Lawrence Berkeley National Laboratory

Characterizing percolation patterns in unsaturated zones has posed a greater challenge to numerical modeling investigations than comparable saturated zone studies, because of the heterogeneous nature of unsaturated media as well as the great number of variables impacting unsaturated zone flow. This paper presents an integrated modeling methodology for quantitatively characterizing percolation patterns in the unsaturated zone of Yucca Mountain, Nevada, a proposed underground repository site for storing high-level radioactive waste. It takes into account the multiple coupled processes of air, water, heat flow and chemical isotopic transport in Yucca Mountain s highly heterogeneous, unsaturated fractured tuffs. The modeling approach integrates a wide variety of moisture, pneumatic, thermal, and isotopic geochemical field data into a comprehensive three-dimensional numerical model for modeling analyses.
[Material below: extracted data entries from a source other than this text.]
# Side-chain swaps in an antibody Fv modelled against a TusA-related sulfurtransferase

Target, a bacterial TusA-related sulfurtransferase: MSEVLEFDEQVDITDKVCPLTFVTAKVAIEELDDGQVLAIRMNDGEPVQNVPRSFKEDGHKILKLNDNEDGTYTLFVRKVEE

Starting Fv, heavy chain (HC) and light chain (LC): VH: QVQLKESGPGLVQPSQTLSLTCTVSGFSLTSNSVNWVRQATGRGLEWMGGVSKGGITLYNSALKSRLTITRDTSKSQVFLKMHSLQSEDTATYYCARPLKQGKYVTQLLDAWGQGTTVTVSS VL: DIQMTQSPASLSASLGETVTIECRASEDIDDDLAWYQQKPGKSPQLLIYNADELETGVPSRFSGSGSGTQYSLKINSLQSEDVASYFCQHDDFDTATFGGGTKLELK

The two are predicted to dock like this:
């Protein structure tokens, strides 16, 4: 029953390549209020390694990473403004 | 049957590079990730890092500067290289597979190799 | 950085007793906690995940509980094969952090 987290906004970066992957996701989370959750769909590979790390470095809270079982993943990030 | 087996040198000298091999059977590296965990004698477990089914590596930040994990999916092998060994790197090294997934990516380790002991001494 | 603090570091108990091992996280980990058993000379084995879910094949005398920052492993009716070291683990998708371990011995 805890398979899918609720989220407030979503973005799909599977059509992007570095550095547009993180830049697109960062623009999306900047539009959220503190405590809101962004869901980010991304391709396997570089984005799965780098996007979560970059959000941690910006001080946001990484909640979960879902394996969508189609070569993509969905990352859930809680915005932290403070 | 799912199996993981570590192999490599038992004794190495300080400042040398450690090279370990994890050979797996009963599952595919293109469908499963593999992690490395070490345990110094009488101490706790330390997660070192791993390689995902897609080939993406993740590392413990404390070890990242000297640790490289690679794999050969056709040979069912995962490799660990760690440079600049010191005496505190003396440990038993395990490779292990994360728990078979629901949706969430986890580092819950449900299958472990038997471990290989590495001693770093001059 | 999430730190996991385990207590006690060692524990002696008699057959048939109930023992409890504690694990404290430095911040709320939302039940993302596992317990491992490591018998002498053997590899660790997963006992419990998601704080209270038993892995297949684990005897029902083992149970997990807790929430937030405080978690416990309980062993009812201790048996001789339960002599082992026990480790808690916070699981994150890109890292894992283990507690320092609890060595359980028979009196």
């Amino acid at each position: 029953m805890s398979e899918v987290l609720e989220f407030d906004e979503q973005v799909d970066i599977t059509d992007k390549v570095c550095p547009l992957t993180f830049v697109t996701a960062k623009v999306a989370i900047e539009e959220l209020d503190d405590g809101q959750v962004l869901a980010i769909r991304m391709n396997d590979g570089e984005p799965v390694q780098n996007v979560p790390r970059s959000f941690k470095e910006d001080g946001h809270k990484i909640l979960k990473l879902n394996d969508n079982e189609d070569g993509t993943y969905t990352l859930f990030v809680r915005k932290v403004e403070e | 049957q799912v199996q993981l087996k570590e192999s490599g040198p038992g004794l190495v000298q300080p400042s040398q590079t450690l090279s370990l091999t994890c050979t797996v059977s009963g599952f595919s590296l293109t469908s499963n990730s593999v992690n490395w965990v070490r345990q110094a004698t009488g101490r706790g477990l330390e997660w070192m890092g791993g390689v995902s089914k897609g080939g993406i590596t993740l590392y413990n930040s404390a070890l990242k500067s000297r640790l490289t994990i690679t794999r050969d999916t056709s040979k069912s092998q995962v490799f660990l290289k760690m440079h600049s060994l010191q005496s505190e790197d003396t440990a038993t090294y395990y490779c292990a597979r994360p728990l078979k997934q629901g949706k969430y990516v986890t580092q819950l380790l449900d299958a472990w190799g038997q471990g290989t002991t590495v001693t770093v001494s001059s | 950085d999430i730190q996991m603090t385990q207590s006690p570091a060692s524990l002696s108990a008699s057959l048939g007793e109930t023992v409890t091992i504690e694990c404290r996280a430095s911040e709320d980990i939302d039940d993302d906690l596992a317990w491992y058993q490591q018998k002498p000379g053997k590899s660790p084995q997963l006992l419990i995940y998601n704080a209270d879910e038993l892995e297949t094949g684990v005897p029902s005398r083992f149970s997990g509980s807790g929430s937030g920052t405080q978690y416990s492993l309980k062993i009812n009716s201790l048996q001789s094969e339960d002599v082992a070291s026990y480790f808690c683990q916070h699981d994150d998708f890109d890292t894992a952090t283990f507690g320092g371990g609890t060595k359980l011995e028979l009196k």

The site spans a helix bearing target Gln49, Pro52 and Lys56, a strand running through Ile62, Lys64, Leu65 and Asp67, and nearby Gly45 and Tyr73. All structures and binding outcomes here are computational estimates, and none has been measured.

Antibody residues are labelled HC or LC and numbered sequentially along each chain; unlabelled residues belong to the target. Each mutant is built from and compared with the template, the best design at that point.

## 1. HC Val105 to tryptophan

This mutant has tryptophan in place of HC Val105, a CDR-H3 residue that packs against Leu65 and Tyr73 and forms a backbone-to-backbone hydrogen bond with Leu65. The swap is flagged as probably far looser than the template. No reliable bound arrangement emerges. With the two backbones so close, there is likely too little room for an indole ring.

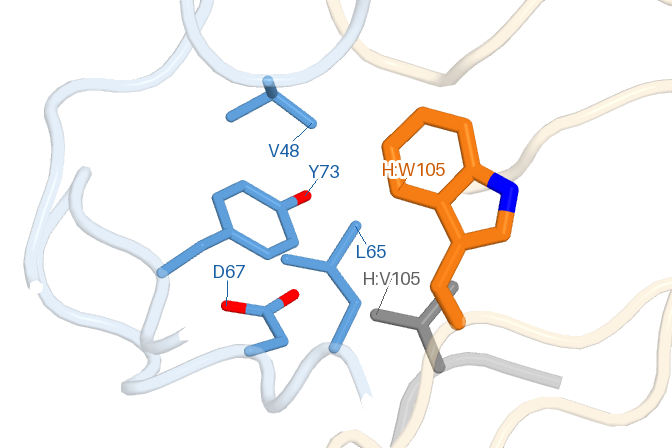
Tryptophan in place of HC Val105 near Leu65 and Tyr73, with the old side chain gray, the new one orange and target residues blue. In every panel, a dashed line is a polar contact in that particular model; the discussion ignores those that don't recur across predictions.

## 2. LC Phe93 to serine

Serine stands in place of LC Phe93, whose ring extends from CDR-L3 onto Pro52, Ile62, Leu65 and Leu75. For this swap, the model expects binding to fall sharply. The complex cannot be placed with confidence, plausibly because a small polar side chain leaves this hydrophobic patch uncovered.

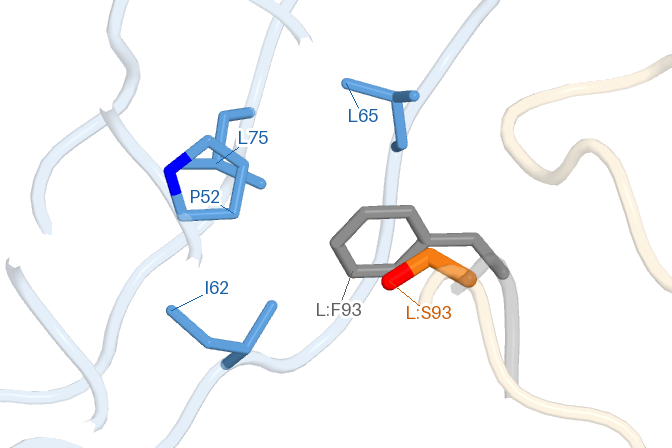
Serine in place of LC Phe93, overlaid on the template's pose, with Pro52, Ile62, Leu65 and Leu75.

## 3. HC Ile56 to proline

Modeling results are examined against different types of field-measured data and then used to evaluate different hydrogeological conceptual models and their results of flow patterns in the unsaturated zone. In particular, this integration model provides a much clearer understanding of percolation patterns and flow behavior through the unsaturated zone, both crucial issues in assessing repository performance. The integrated approach for quantifying Yucca Mountain s flow system is also demonstrated to provide a comprehensive modeling tool for characterizing flow and transport processes in complex subsurface systems.